The central bank said prices were "less sustainable than before", with people requiring larger deposits to get on the ladder.
The central bank deputy governor Geoff Bascand said the lending trends make recent borrowers more vulnerable to a rise in mortgage rates, and expose them to a decline in house prices.
His comments come as economists call a trough in the current interest rate cycle. Most commentators expect the next move in the OCR will be up, not down.
In the FSR, the Reserve Bank notes that interest rates could rise "if the economy continues to strengthen and inflationary pressure builds".
Bascand's comments about borrower vulnerability come as rumours swirl about the introduction of debt-to-income ratios and curbs on interest-only lending.
The comments indicate deepening concerns about debt to income levels in the soaring housing market, with first home buyers stretching to get on the ladder.

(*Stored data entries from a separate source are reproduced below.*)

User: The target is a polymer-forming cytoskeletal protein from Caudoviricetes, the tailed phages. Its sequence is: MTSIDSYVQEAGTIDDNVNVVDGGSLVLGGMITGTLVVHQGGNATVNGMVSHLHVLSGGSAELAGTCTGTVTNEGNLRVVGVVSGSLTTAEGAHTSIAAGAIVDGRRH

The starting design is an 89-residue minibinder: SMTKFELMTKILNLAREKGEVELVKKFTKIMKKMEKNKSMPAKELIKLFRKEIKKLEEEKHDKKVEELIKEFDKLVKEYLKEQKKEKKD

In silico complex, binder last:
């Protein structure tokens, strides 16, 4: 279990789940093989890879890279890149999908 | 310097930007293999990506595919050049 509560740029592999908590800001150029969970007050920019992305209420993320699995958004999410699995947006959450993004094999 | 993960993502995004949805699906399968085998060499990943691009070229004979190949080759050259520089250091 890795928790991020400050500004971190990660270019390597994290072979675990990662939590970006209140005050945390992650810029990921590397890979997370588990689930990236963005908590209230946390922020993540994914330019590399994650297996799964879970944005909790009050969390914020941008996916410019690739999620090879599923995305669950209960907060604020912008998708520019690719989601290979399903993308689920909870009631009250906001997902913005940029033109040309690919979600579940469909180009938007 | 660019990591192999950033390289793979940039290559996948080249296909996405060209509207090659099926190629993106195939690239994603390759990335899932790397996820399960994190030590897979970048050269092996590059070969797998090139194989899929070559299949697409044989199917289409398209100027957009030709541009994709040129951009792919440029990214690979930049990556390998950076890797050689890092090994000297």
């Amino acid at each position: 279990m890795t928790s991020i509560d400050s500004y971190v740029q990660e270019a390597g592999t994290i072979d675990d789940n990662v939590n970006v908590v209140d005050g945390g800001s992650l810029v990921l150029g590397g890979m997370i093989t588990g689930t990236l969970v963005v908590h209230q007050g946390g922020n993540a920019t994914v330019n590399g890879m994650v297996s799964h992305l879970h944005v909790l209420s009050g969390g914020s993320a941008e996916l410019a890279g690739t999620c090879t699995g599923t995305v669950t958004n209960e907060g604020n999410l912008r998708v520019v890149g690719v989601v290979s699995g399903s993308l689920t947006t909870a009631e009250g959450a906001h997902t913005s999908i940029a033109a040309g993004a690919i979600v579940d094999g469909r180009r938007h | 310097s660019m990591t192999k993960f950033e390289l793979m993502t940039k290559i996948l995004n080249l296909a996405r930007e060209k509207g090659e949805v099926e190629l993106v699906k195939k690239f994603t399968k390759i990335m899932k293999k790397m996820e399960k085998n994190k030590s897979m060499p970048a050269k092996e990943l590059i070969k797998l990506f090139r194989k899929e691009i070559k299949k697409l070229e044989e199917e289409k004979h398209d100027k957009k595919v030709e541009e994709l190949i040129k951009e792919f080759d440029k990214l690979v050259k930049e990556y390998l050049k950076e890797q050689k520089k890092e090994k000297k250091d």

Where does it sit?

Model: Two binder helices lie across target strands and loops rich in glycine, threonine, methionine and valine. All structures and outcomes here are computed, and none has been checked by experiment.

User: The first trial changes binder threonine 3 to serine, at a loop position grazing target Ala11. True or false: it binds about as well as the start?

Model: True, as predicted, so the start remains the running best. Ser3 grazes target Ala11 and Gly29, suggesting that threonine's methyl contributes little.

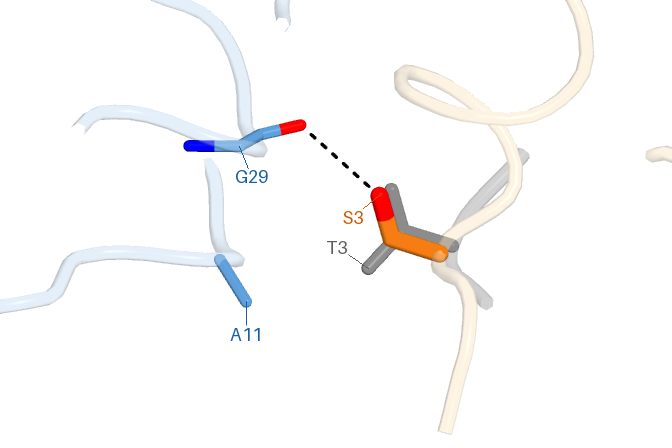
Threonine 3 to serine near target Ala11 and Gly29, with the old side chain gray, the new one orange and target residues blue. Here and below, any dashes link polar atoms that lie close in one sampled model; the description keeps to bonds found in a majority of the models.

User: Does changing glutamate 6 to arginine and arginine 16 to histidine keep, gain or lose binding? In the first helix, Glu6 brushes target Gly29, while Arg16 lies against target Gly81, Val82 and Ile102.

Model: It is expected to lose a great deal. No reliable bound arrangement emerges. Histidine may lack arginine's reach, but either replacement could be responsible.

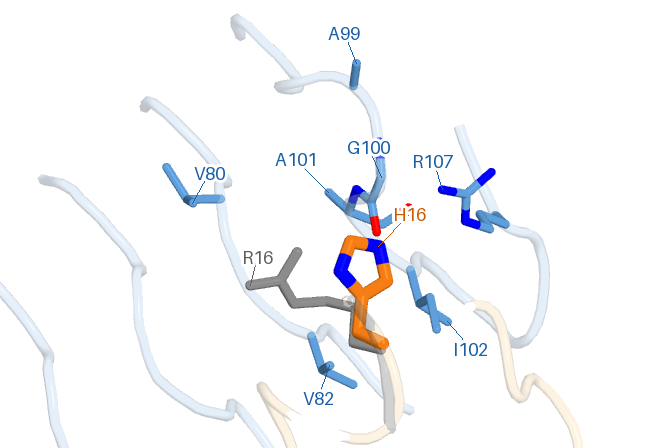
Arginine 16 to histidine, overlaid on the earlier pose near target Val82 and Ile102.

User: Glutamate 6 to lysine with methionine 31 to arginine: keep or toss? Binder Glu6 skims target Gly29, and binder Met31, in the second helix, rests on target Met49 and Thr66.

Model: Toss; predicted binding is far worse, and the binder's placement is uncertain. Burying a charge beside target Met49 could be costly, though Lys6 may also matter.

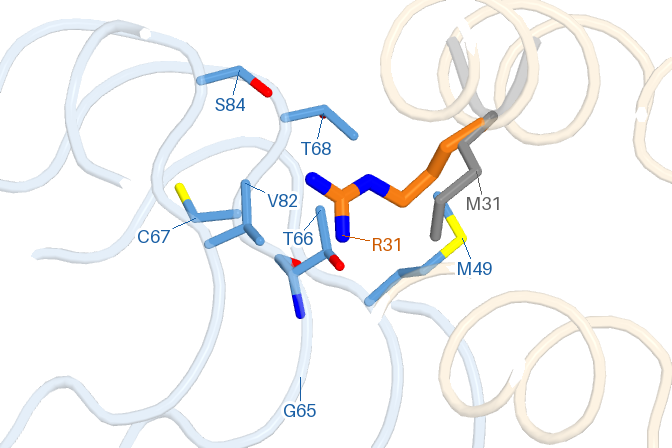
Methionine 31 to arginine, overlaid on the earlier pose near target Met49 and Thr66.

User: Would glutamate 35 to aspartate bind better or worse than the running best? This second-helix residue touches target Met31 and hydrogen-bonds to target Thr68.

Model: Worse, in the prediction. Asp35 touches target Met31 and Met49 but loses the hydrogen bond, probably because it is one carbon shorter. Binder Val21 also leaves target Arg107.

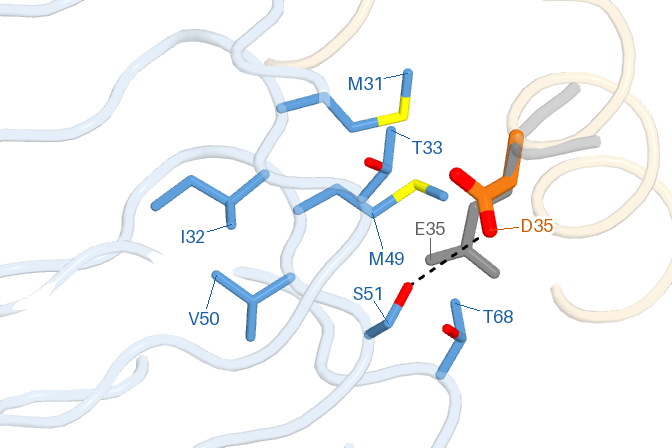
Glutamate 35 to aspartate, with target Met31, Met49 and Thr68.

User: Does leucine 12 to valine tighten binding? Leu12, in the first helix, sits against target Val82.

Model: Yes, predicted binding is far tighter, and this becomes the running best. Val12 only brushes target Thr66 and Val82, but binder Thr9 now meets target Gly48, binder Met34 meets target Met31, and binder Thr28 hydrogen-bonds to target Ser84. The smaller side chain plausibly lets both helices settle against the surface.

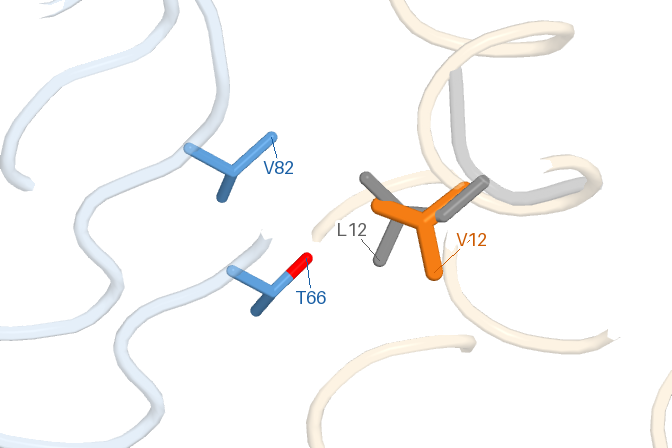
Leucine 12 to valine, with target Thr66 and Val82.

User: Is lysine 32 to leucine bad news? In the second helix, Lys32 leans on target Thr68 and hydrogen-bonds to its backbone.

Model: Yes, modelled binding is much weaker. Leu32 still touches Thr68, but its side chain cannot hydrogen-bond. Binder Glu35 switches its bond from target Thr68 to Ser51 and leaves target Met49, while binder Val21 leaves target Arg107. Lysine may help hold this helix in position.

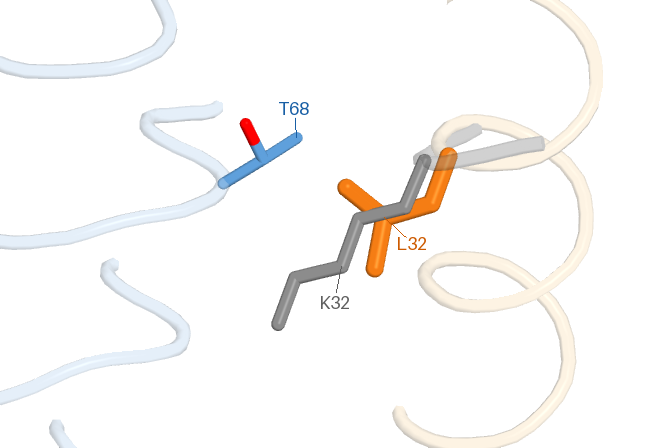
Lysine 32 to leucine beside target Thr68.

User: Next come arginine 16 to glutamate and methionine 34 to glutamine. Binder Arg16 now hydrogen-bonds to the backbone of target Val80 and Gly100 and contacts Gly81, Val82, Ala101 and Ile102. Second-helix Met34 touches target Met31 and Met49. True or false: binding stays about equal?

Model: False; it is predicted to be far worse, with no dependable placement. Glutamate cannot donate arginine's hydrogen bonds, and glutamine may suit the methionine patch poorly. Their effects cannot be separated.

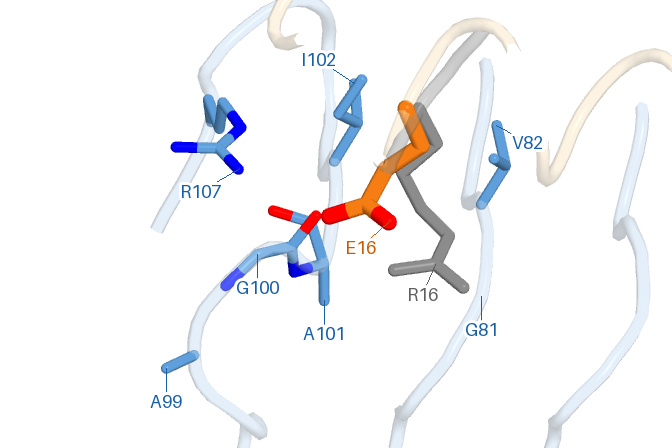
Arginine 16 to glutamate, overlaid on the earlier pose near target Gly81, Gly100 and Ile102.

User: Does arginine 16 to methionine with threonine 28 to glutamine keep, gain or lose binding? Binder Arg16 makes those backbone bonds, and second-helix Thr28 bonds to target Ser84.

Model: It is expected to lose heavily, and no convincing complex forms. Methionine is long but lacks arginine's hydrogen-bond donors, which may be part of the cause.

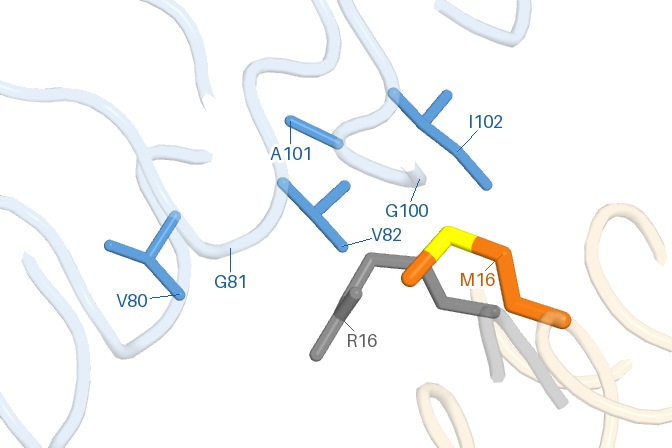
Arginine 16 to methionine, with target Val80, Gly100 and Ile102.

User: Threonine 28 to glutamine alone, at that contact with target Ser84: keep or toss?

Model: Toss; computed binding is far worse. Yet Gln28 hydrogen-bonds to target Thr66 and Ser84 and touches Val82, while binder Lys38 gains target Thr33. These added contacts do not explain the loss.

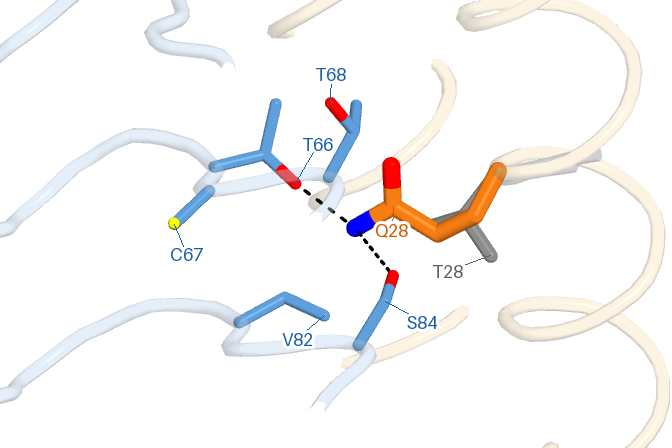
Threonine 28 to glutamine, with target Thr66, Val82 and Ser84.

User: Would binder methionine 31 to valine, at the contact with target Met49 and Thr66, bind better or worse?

This takes place as the RBNZ reviews DTIs and the potential introduction of interest-only limits. Finance Minister Grant Robertson is said to be keen on more restrictions.
In its latest report, published this morning, the RBNZ said it expects investor lending to slow following the introduction of tighter LVR restrictions.
The Reserve Bank said the vulnerability of the overall home loan market was "low" when including older mortgages.
In February, Grant Robertson instructed the RBNZ to take house prices into account when setting monetary policy.
Future lending changes
The Reserve Bank gave some insight into its thinking on future lending changes.
It said "additional policy options" were available, including measures to "dampen investor demand, which may improve affordability for first home buyers".
If tightened policy settings are required, the Reserve Bank said the "most straightforward approach" would be to tighten LVR rules further.
With regard to new tools, the central bank said "our assessment is that a debt serviceability tool would be the best option for supporting financial stability and sustainable house prices over the medium term".
It added: "Restrictions on interest-only lending would likely have less impact on overall lending conditions than alternatives, while being challenging to implement and enforce."